新買的棺木,擺在他家老屋的堂屋里。雙目失明的愛人和患病的大女兒倚在旁邊,從外縣趕來的親戚陪著她們,也對我們一行說著感謝……她們很悲傷。老童的愛人說:“您上次夜里看他,他好高興……”。講到在武漢讀書的小女兒會在今晚趕回送父親最后一程時,我分明看出她的臉上多了一些期待,似乎對失去老童以后的生活少了些擔憂……
我和老童結對,緣于一次走訪。利福塔鎮舒家坪村的舒書記帶我到了他家。看到他們夫妻都是盲人。我們在他家門前泥濘的曬谷坪上坐了下來,想深入了解一些情況。也就是這一次對話,讓我更真切地感受到了身上的那份責任,開始思考如何才能精準扶貧……

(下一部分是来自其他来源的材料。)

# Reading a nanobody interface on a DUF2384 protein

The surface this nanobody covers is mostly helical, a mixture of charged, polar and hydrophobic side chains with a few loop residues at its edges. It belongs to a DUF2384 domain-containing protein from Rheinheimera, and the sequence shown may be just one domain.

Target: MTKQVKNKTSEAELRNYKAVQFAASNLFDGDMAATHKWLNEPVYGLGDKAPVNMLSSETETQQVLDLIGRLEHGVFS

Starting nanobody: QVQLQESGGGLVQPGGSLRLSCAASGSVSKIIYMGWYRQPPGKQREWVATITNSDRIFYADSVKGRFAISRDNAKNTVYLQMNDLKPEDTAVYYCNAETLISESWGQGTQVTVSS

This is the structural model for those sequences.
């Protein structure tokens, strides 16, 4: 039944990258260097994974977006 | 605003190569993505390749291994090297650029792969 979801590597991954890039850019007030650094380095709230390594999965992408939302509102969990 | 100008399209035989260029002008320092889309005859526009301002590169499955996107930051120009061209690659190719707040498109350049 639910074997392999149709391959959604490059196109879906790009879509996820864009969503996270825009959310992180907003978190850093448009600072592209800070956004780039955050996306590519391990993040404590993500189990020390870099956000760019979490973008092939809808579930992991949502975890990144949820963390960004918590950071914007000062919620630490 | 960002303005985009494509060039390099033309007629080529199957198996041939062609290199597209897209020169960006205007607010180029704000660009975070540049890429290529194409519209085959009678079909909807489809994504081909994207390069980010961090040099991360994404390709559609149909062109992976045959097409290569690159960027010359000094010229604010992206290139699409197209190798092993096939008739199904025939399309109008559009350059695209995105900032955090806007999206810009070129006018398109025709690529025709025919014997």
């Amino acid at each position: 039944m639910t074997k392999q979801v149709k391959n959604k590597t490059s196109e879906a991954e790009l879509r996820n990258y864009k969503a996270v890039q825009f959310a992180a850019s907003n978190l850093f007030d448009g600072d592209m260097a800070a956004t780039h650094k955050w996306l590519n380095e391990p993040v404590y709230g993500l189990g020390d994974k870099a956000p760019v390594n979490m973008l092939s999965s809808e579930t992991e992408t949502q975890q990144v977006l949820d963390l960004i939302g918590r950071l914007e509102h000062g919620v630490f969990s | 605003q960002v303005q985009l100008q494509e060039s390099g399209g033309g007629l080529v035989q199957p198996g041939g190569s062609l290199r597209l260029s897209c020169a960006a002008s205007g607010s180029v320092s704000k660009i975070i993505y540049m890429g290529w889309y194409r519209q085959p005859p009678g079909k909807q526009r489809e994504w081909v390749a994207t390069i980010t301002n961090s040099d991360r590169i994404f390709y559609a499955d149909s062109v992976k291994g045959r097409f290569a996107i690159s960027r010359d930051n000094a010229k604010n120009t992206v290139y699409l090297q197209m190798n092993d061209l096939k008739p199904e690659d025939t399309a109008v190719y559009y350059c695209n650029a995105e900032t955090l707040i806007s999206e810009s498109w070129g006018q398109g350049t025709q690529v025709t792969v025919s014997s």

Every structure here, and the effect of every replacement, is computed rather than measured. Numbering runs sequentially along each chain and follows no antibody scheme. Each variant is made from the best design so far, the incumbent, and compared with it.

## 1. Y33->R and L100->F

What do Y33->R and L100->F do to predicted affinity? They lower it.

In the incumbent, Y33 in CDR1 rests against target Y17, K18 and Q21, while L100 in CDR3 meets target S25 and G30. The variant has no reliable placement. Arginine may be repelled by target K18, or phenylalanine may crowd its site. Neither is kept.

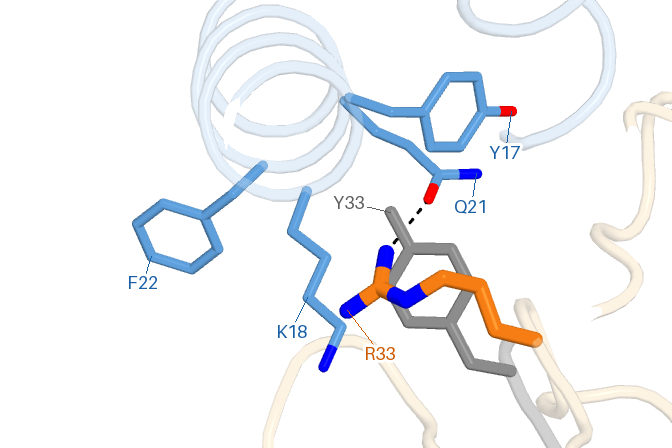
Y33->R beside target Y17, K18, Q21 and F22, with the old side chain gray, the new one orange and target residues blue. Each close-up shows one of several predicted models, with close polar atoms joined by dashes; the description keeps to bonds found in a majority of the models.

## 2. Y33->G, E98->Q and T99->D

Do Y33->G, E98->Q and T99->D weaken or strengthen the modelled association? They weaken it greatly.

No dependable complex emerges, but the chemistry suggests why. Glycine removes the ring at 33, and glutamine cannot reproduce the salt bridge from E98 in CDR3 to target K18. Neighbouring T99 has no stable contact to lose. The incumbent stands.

老童不是人窮志短的人。他介紹自己時,很樂觀:我叫童國家,有國才有家的意思。講到自己的困難時,卻欲言又止。舒書記趕忙說:“縣長來了你家,有什么要求,只管講啊!”他還是沉默著,過了一會兒,才拘謹小聲地說出來:“我想要您幫忙修個廁所。”“廁所?”我疑惑地問。他點了點頭。我的內心頓時有些不安,這個要求太容易滿足,但這個要求又讓我隱隱作痛。他家四口人,大女兒17歲,小女兒正上初中,卻沒有一個可以遮羞的廁所!我站起身,再次里里外外地審視童國家的這個家,這不僅僅是需要個廁所啊!屋里沒有什么像樣的家具,還四處漏風,要安全就得重建,進到家里的水、電、路都需要改造。這應該不是一點點錢就能解決的問題。怎么辦?作為縣長,或許有能力幫他一把,但其他的干部能做到嗎?類似的貧困家庭又該怎么辦呢?

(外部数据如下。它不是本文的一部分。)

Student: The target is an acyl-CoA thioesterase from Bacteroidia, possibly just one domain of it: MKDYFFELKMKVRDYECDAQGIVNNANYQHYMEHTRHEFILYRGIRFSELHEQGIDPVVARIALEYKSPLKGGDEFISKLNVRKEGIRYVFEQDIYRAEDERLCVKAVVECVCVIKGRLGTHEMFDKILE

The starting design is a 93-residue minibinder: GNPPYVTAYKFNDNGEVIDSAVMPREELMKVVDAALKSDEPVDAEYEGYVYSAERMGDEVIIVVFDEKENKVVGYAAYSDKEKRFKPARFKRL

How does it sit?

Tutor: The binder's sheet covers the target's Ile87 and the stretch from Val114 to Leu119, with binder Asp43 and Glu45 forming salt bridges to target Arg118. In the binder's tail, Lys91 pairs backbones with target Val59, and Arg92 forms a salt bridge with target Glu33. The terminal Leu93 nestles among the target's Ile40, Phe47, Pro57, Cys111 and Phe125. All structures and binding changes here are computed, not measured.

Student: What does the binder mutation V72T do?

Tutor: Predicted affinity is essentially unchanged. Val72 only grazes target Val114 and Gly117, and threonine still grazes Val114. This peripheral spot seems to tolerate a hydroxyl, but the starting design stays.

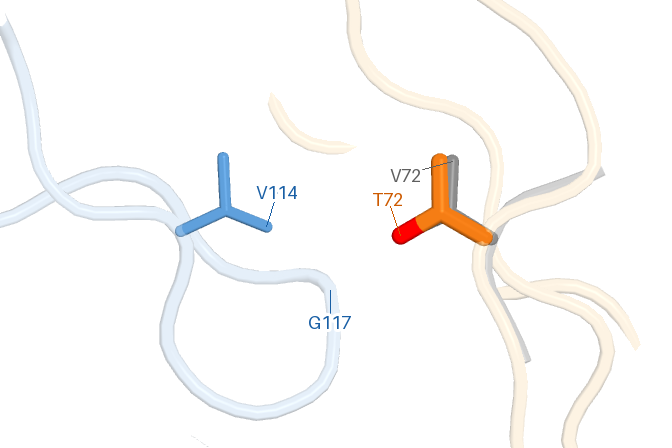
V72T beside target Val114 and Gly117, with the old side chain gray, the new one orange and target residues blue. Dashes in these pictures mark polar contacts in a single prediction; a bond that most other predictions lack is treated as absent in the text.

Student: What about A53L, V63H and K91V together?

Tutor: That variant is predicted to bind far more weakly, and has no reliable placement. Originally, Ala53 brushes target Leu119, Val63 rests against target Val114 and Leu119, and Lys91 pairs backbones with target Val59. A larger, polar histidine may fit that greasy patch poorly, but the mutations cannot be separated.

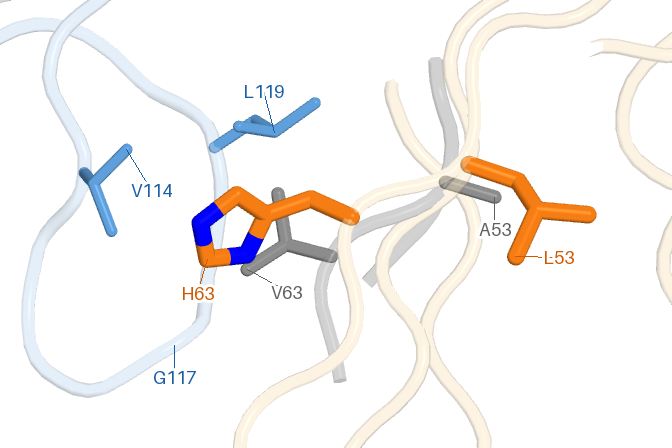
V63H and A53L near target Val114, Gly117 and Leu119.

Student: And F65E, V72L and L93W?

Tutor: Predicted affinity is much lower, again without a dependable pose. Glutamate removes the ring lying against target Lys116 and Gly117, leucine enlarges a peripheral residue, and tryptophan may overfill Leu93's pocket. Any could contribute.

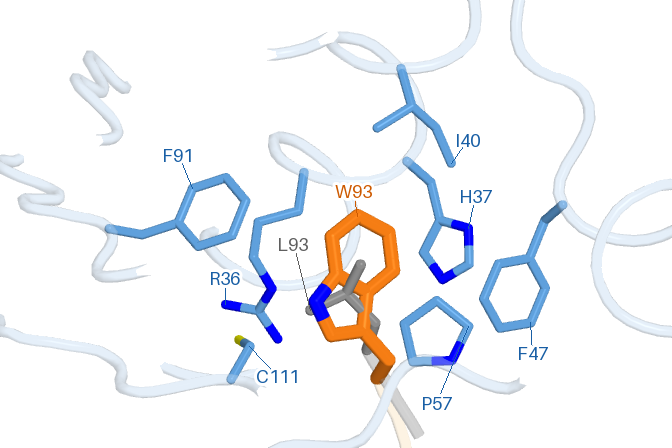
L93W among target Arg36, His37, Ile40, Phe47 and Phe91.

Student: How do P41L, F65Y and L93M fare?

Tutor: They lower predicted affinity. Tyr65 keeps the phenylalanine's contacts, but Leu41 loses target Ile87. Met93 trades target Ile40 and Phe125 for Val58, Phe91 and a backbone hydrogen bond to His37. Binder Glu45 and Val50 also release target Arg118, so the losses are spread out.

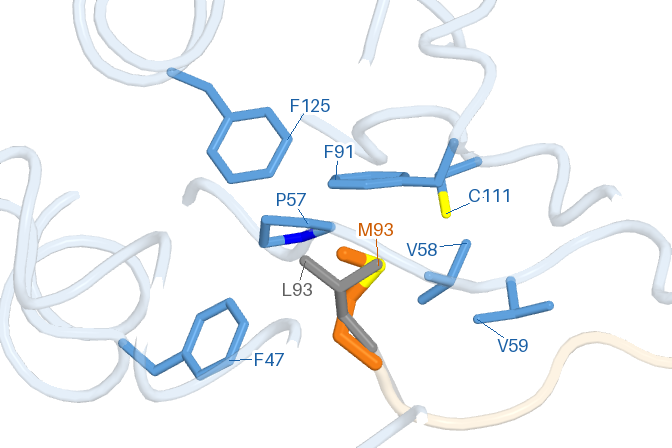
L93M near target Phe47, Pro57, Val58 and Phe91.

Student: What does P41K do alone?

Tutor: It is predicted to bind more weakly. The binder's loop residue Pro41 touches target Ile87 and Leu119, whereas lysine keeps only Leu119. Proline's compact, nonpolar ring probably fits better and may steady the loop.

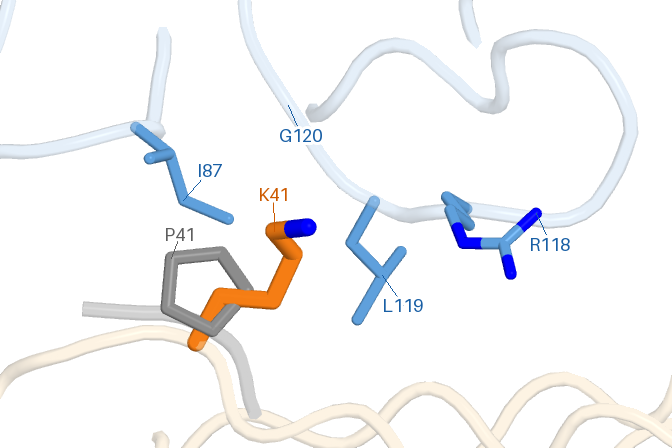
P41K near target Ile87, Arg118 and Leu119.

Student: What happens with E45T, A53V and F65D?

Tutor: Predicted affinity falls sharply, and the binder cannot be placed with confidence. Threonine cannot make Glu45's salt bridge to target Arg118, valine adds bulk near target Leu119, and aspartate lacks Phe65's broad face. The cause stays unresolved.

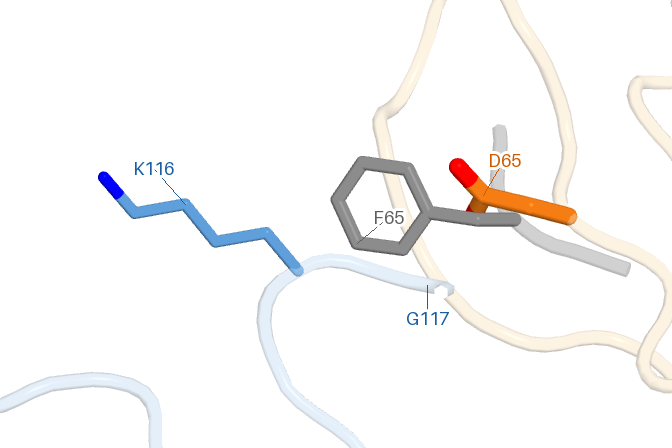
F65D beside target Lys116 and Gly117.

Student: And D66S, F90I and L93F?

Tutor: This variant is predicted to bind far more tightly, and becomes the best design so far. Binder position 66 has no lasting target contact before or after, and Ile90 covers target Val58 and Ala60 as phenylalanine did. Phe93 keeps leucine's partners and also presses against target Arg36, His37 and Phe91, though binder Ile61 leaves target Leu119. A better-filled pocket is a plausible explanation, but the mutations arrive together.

不能簡單地就事論事。帶著“如何讓最貧困的家庭都住上安全放心的房子”這個問題,我和縣直、鎮、村等單位的同志開始調研,多方征求意見,反復論證,決定在不影響原來生產條件的前提下,采取“一戶一套,集中住,免費住”的方法。這樣,既便于水、電、路等基礎設施統一配套,又便于相互之間的照顧。也就是后來被央視《新聞聯播》頭條推介的“梯度搬遷”——陽光院建設模式。當年年底,童國家成為“拎包入住”的第一批住戶,在帶衛生間的新房中過了春節,了卻了他的一樁心事。
老童的小女兒童鐘雙面臨中考,老童征求我的意見,我建議她報考免費師范生。但由于成績不是太好,沒考上。上高中還是上職校,還是離開學校外出打工,我和童家一起商量。我明白,老童家要脫貧,唯一的希望就落在這個健康的小女兒身上。而免費師范生無疑是她最正確的選擇。童國家這次很大聲:“縣長,想個辦法,把我女兒送到師范,回來當個老師,行不?”免費師范生名額有限,只能擇優錄取,他家雖然最需要,但我也無法打破教育公平。他的近乎哀求的話,卻讓我覺得應該再做點什么。能不能針對童鐘雙這種情況實施教育扶貧?我與教育局的同志一起想辦法,積極向上匯報。真的要感謝在這個過程中支持我們的領導。省教育廳批復了桑植縣試點實施“縣級農村小學教師公費定向培養計劃”。在桑植縣建檔立卡家庭應屆初中畢業生中,為本縣農村小學選拔并定向培養教師。這一試點,一舉多得:一方面,一些貧困家庭的初中生將有機會免費就讀師范院校,并保障畢業后就業;另一方面,拓寬了培養經費來源,擴大了農村教師培養規模。定向培養計劃的落實,也將使縣里農村小學教師短缺的狀況得到改善。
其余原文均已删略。